Own Finance: Definition, Example, Advantages & Risks

Finance

Own Finance: Definition, Example, Advantages & Risks

What Is a Finance Majors? Coursework, Careers, and Job Outlook

What Is Own Finance?

Own finance is a transaction in which a property’s seller finances the purchase directly with the person or entity buying it, either in whole or in part.

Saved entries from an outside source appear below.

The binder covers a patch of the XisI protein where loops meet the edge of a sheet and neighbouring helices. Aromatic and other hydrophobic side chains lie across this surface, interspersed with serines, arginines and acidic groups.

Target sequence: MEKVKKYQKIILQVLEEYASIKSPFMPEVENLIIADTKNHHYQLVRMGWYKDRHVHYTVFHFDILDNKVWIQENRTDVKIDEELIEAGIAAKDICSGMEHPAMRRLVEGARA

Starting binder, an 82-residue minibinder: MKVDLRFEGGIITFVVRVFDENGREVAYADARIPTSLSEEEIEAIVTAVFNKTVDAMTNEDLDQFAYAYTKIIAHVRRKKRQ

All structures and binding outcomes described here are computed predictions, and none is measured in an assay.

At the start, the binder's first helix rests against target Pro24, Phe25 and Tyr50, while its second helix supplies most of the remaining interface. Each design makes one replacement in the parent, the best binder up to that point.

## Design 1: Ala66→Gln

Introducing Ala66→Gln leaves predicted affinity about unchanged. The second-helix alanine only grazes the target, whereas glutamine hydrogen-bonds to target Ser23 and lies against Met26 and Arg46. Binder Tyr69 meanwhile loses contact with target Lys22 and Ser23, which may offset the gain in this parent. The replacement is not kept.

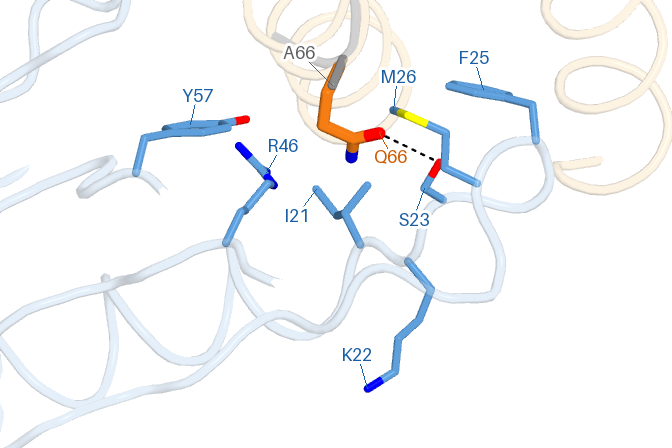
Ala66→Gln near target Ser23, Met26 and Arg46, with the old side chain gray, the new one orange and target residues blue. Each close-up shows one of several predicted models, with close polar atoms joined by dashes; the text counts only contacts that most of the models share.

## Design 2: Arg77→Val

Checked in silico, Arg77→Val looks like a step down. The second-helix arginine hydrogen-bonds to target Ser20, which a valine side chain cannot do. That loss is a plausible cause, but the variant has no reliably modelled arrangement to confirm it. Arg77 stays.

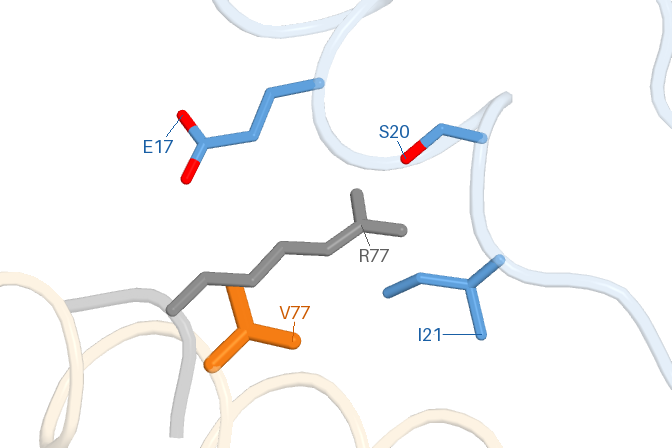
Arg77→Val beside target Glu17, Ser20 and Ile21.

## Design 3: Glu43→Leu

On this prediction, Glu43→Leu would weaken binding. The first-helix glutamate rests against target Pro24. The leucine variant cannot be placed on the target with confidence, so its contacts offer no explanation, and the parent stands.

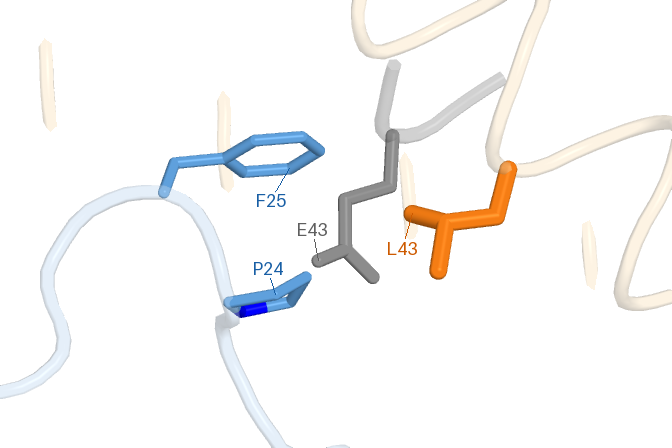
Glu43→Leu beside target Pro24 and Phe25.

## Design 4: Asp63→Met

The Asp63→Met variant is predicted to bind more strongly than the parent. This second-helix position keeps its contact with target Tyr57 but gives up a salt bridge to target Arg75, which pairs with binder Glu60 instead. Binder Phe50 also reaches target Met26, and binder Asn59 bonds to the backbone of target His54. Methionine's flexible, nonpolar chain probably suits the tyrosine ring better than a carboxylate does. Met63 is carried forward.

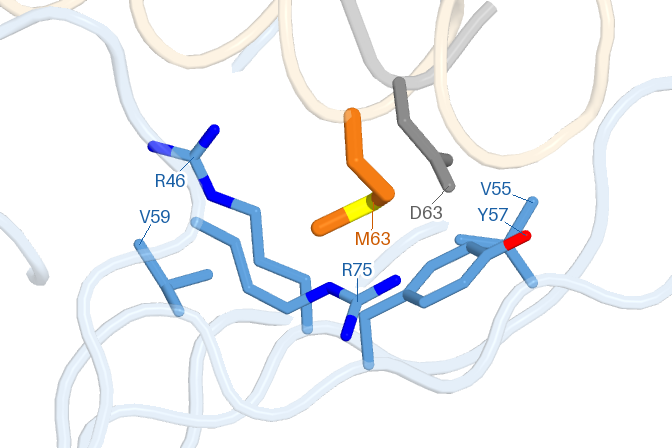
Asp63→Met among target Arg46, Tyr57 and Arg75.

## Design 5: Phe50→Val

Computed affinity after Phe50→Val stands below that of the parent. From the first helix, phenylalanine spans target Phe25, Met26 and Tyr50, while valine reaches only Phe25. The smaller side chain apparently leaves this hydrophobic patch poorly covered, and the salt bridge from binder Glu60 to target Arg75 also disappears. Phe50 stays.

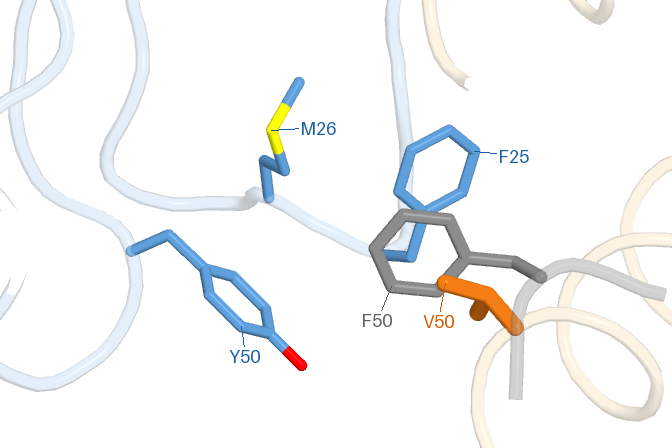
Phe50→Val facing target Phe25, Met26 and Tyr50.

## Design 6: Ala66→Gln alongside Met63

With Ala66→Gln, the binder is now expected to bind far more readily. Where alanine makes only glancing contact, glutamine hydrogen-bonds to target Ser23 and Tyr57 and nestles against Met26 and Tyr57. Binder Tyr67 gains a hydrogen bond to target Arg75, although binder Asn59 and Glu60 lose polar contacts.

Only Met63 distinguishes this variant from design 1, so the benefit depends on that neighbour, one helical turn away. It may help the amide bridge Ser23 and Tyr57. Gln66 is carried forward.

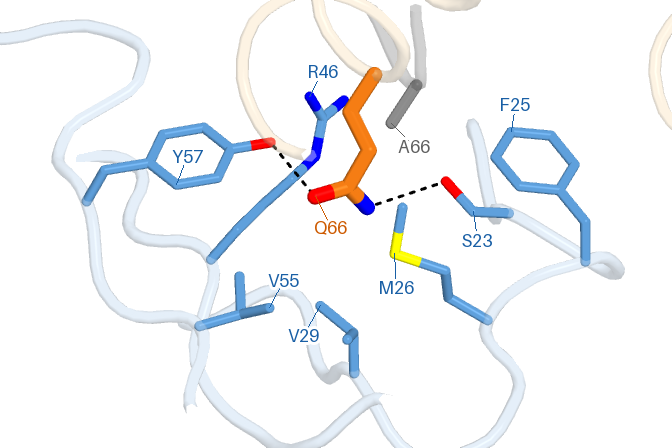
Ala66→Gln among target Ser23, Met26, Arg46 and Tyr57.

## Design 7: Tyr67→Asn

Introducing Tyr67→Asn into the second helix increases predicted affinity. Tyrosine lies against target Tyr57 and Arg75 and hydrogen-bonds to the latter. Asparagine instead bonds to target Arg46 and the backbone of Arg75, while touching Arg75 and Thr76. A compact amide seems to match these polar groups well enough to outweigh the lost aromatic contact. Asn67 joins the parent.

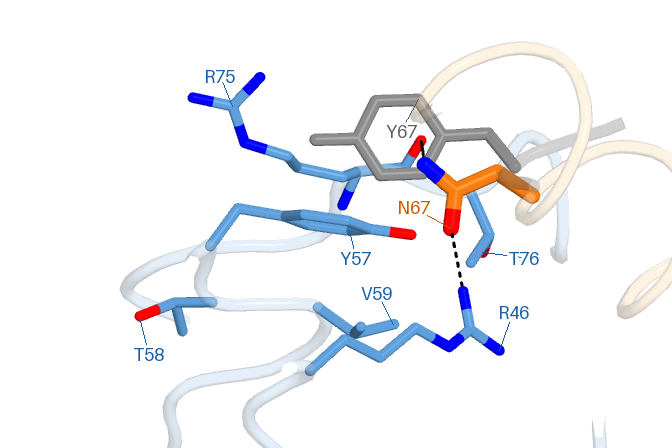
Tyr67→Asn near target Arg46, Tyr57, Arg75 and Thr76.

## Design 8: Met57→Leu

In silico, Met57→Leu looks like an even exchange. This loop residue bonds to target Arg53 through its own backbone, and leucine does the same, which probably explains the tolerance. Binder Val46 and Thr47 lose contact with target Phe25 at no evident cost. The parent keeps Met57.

This type of arrangement can be advantageous for sellers and buyers because it eliminates the costs of a bank intermediary. Owner financing can create much greater risk and responsibilities for the owner, however.

KEY TAKEAWAYS

  • Own finance is sometimes called “creative financing” or “seller financing.”
  • Typically, this type of financing is disclosed in the advertising of a property when owner financing is an option.
  • Own finance requires that the seller take on the default risk of the buyer, but owners are often more willing to negotiate than traditional lenders.
  • Own finance can provide extra income to the seller in the form of interest.
  • Sometimes, Own finance is known to help a property sell more quickly in a buyer’s market.

 

Understanding Owner Financing

A buyer might be interested in purchasing a property, but the seller won’t budge from a $350,000 asking price. The buyer is willing to pay that amount and can put 20% down—the $70,000 they gained from selling their prior home. They would have to finance $280,000, but they can only get approved for a traditional mortgage of $250,000.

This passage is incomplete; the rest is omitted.